Keep every word of the entries and print them exactly; the pictures stay out.

** WORKING DATA follows **

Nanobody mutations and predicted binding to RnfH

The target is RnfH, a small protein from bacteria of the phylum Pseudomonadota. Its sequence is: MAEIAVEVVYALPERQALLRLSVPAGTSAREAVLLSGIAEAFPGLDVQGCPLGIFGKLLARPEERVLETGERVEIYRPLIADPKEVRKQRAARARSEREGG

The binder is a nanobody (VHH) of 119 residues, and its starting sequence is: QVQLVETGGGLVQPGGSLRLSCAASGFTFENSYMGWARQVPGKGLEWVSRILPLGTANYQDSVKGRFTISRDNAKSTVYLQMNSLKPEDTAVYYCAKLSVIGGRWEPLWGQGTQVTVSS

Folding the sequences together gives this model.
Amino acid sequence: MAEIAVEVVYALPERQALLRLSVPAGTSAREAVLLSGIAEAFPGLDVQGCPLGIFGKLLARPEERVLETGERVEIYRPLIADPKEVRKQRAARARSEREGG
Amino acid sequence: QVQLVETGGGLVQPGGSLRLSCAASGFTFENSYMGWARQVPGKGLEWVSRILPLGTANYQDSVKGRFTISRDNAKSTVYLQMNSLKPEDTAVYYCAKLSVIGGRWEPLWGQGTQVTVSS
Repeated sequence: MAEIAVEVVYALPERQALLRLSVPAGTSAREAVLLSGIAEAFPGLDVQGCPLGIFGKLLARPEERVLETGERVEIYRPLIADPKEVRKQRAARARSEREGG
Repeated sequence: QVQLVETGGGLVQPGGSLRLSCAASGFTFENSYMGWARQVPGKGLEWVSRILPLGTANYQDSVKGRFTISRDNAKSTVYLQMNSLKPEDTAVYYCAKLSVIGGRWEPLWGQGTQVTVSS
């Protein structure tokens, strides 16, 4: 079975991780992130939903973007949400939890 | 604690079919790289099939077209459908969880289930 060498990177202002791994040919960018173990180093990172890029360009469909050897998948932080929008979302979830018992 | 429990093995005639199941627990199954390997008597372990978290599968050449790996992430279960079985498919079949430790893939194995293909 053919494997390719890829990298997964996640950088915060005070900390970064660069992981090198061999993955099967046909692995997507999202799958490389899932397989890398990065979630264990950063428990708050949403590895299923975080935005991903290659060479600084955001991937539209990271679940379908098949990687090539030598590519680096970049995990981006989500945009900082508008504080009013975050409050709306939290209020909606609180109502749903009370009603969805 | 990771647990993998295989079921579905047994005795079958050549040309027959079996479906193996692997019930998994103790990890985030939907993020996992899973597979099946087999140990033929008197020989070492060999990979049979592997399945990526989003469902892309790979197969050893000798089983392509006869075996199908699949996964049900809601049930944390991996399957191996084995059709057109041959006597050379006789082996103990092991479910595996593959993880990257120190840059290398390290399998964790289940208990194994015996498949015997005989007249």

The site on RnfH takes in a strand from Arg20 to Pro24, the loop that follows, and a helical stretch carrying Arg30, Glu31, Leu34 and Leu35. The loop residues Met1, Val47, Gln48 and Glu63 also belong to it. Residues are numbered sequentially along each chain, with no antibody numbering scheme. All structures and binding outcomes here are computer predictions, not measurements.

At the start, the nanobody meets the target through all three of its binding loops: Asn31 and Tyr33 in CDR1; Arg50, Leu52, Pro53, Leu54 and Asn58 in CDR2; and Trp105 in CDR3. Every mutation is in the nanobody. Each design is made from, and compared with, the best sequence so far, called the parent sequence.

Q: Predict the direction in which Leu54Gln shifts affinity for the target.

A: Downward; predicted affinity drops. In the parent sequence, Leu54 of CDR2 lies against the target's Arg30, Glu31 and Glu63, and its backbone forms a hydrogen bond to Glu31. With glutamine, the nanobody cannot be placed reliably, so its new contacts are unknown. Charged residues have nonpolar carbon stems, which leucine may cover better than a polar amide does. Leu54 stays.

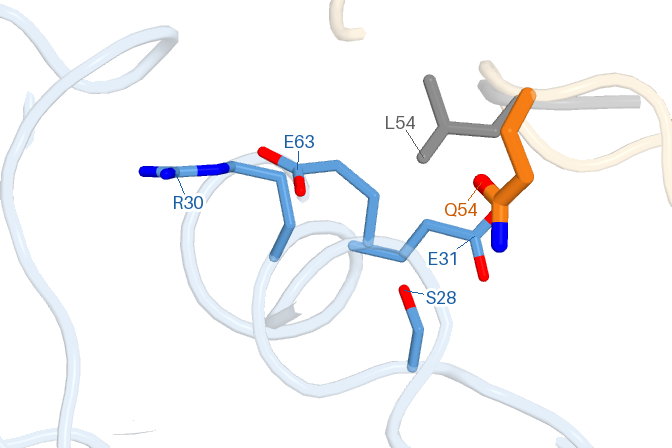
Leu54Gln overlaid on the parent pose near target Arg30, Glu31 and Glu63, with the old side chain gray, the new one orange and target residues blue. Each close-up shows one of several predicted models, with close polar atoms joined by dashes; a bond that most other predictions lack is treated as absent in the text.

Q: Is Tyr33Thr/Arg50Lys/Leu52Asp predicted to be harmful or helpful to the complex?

** End of WORKING DATA **

SOLUTION TO THIS EXERCISE:
Nanobody mutations and predicted binding to RnfH

The target is RnfH, a small protein from bacteria of the phylum Pseudomonadota. Its sequence is: MAEIAVEVVYALPERQALLRLSVPAGTSAREAVLLSGIAEAFPGLDVQGCPLGIFGKLLARPEERVLETGERVEIYRPLIADPKEVRKQRAARARSEREGG

The binder is a nanobody (VHH) of 119 residues, and its starting sequence is: QVQLVETGGGLVQPGGSLRLSCAASGFTFENSYMGWARQVPGKGLEWVSRILPLGTANYQDSVKGRFTISRDNAKSTVYLQMNSLKPEDTAVYYCAKLSVIGGRWEPLWGQGTQVTVSS

Folding the sequences together gives this model.
Amino acid sequence: MAEIAVEVVYALPERQALLRLSVPAGTSAREAVLLSGIAEAFPGLDVQGCPLGIFGKLLARPEERVLETGERVEIYRPLIADPKEVRKQRAARARSEREGG
Amino acid sequence: QVQLVETGGGLVQPGGSLRLSCAASGFTFENSYMGWARQVPGKGLEWVSRILPLGTANYQDSVKGRFTISRDNAKSTVYLQMNSLKPEDTAVYYCAKLSVIGGRWEPLWGQGTQVTVSS
Repeated sequence: MAEIAVEVVYALPERQALLRLSVPAGTSAREAVLLSGIAEAFPGLDVQGCPLGIFGKLLARPEERVLETGERVEIYRPLIADPKEVRKQRAARARSEREGG
Repeated sequence: QVQLVETGGGLVQPGGSLRLSCAASGFTFENSYMGWARQVPGKGLEWVSRILPLGTANYQDSVKGRFTISRDNAKSTVYLQMNSLKPEDTAVYYCAKLSVIGGRWEPLWGQGTQVTVSS
């Protein structure tokens, strides 16, 4: 079975991780992130939903973007949400939890 | 604690079919790289099939077209459908969880289930 060498990177202002791994040919960018173990180093990172890029360009469909050897998948932080929008979302979830018992 | 429990093995005639199941627990199954390997008597372990978290599968050449790996992430279960079985498919079949430790893939194995293909 053919494997390719890829990298997964996640950088915060005070900390970064660069992981090198061999993955099967046909692995997507999202799958490389899932397989890398990065979630264990950063428990708050949403590895299923975080935005991903290659060479600084955001991937539209990271679940379908098949990687090539030598590519680096970049995990981006989500945009900082508008504080009013975050409050709306939290209020909606609180109502749903009370009603969805 | 990771647990993998295989079921579905047994005795079958050549040309027959079996479906193996692997019930998994103790990890985030939907993020996992899973597979099946087999140990033929008197020989070492060999990979049979592997399945990526989003469902892309790979197969050893000798089983392509006869075996199908699949996964049900809601049930944390991996399957191996084995059709057109041959006597050379006789082996103990092991479910595996593959993880990257120190840059290398390290399998964790289940208990194994015996498949015997005989007249």

The site on RnfH takes in a strand from Arg20 to Pro24, the loop that follows, and a helical stretch carrying Arg30, Glu31, Leu34 and Leu35. The loop residues Met1, Val47, Gln48 and Glu63 also belong to it. Residues are numbered sequentially along each chain, with no antibody numbering scheme. All structures and binding outcomes here are computer predictions, not measurements.

At the start, the nanobody meets the target through all three of its binding loops: Asn31 and Tyr33 in CDR1; Arg50, Leu52, Pro53, Leu54 and Asn58 in CDR2; and Trp105 in CDR3. Every mutation is in the nanobody. Each design is made from, and compared with, the best sequence so far, called the parent sequence.

Q: Predict the direction in which Leu54Gln shifts affinity for the target.

A: Downward; predicted affinity drops. In the parent sequence, Leu54 of CDR2 lies against the target's Arg30, Glu31 and Glu63, and its backbone forms a hydrogen bond to Glu31. With glutamine, the nanobody cannot be placed reliably, so its new contacts are unknown. Charged residues have nonpolar carbon stems, which leucine may cover better than a polar amide does. Leu54 stays.

Leu54Gln overlaid on the parent pose near target Arg30, Glu31 and Glu63, with the old side chain gray, the new one orange and target residues blue. Each close-up shows one of several predicted models, with close polar atoms joined by dashes; a bond that most other predictions lack is treated as absent in the text.

Q: Is Tyr33Thr/Arg50Lys/Leu52Asp predicted to be harmful or helpful to the complex?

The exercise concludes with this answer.